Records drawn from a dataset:
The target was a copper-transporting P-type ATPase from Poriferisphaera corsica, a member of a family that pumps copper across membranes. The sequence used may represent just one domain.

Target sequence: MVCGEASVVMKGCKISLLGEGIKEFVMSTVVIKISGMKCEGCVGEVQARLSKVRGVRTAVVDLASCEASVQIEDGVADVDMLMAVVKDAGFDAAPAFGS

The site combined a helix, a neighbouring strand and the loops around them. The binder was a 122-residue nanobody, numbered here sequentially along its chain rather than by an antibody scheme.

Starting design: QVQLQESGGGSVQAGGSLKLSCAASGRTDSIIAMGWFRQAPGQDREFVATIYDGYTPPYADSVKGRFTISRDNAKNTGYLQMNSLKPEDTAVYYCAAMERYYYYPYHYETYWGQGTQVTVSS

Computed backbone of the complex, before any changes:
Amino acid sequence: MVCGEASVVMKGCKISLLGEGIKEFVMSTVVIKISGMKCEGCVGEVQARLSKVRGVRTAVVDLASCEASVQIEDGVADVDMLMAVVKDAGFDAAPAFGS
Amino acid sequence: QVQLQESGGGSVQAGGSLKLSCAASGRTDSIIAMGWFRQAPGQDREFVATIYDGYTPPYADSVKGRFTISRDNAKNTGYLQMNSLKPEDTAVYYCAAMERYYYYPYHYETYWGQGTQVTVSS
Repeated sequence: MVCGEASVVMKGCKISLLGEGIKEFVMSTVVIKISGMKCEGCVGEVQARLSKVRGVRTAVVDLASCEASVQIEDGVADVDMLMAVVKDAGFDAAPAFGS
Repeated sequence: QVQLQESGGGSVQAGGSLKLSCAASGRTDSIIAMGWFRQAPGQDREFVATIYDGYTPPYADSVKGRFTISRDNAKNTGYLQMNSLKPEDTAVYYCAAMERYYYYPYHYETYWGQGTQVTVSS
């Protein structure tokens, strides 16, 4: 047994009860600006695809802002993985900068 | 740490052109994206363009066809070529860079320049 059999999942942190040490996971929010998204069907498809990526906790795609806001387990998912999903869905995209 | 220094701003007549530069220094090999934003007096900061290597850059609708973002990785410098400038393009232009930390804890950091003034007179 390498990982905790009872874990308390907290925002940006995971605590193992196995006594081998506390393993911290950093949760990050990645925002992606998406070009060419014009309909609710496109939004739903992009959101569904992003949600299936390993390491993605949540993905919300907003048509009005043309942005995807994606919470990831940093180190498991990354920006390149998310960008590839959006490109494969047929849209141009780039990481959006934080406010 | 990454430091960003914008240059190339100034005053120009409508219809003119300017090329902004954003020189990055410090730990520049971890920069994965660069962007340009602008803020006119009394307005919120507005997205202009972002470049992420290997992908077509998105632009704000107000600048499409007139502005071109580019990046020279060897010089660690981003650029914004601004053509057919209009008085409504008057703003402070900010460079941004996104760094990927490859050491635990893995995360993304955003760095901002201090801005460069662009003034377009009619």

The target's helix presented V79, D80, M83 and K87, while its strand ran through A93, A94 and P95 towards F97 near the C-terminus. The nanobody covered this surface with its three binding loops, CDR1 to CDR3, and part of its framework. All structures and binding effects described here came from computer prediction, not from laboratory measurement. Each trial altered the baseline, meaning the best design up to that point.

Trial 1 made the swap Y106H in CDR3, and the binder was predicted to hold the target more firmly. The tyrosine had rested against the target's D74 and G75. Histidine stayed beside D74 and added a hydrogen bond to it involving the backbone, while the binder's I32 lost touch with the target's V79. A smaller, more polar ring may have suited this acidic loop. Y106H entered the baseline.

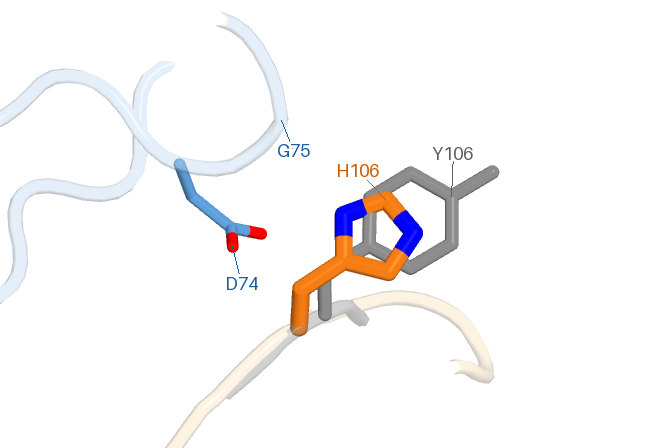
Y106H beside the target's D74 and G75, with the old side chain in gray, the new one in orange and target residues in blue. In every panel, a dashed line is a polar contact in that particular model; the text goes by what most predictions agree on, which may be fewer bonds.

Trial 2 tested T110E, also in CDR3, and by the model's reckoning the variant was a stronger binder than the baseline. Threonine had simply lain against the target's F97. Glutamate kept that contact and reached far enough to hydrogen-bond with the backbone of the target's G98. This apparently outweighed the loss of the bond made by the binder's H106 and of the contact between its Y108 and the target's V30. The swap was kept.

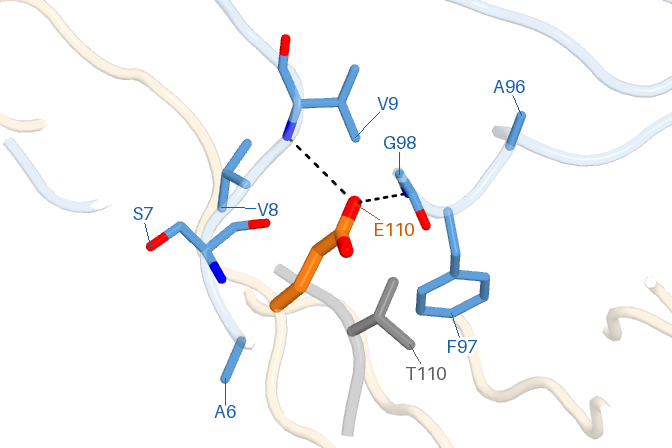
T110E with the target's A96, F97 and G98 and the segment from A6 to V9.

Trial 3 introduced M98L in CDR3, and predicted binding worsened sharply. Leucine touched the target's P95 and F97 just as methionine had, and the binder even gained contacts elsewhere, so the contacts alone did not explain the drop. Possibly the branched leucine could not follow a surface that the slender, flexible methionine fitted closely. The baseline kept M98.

INSTRUCTIONS FOR THE TASK: In the data above, find the line that contains "Computed backbone of" and the line that contains "structure tokens, strides". Repeat exactly those lines and every line between them, and only those.

RESPONSE:
Computed backbone of the complex, before any changes:
Amino acid sequence: MVCGEASVVMKGCKISLLGEGIKEFVMSTVVIKISGMKCEGCVGEVQARLSKVRGVRTAVVDLASCEASVQIEDGVADVDMLMAVVKDAGFDAAPAFGS
Amino acid sequence: QVQLQESGGGSVQAGGSLKLSCAASGRTDSIIAMGWFRQAPGQDREFVATIYDGYTPPYADSVKGRFTISRDNAKNTGYLQMNSLKPEDTAVYYCAAMERYYYYPYHYETYWGQGTQVTVSS
Repeated sequence: MVCGEASVVMKGCKISLLGEGIKEFVMSTVVIKISGMKCEGCVGEVQARLSKVRGVRTAVVDLASCEASVQIEDGVADVDMLMAVVKDAGFDAAPAFGS
Repeated sequence: QVQLQESGGGSVQAGGSLKLSCAASGRTDSIIAMGWFRQAPGQDREFVATIYDGYTPPYADSVKGRFTISRDNAKNTGYLQMNSLKPEDTAVYYCAAMERYYYYPYHYETYWGQGTQVTVSS
């Protein structure tokens, strides 16, 4: 047994009860600006695809802002993985900068 | 740490052109994206363009066809070529860079320049 059999999942942190040490996971929010998204069907498809990526906790795609806001387990998912999903869905995209 | 220094701003007549530069220094090999934003007096900061290597850059609708973002990785410098400038393009232009930390804890950091003034007179 390498990982905790009872874990308390907290925002940006995971605590193992196995006594081998506390393993911290950093949760990050990645925002992606998406070009060419014009309909609710496109939004739903992009959101569904992003949600299936390993390491993605949540993905919300907003048509009005043309942005995807994606919470990831940093180190498991990354920006390149998310960008590839959006490109494969047929849209141009780039990481959006934080406010 | 990454430091960003914008240059190339100034005053120009409508219809003119300017090329902004954003020189990055410090730990520049971890920069994965660069962007340009602008803020006119009394307005919120507005997205202009972002470049992420290997992908077509998105632009704000107000600048499409007139502005071109580019990046020279060897010089660690981003650029914004601004053509057919209009008085409504008057703003402070900010460079941004996104760094990927490859050491635990893995995360993304955003760095901002201090801005460069662009003034377009009619």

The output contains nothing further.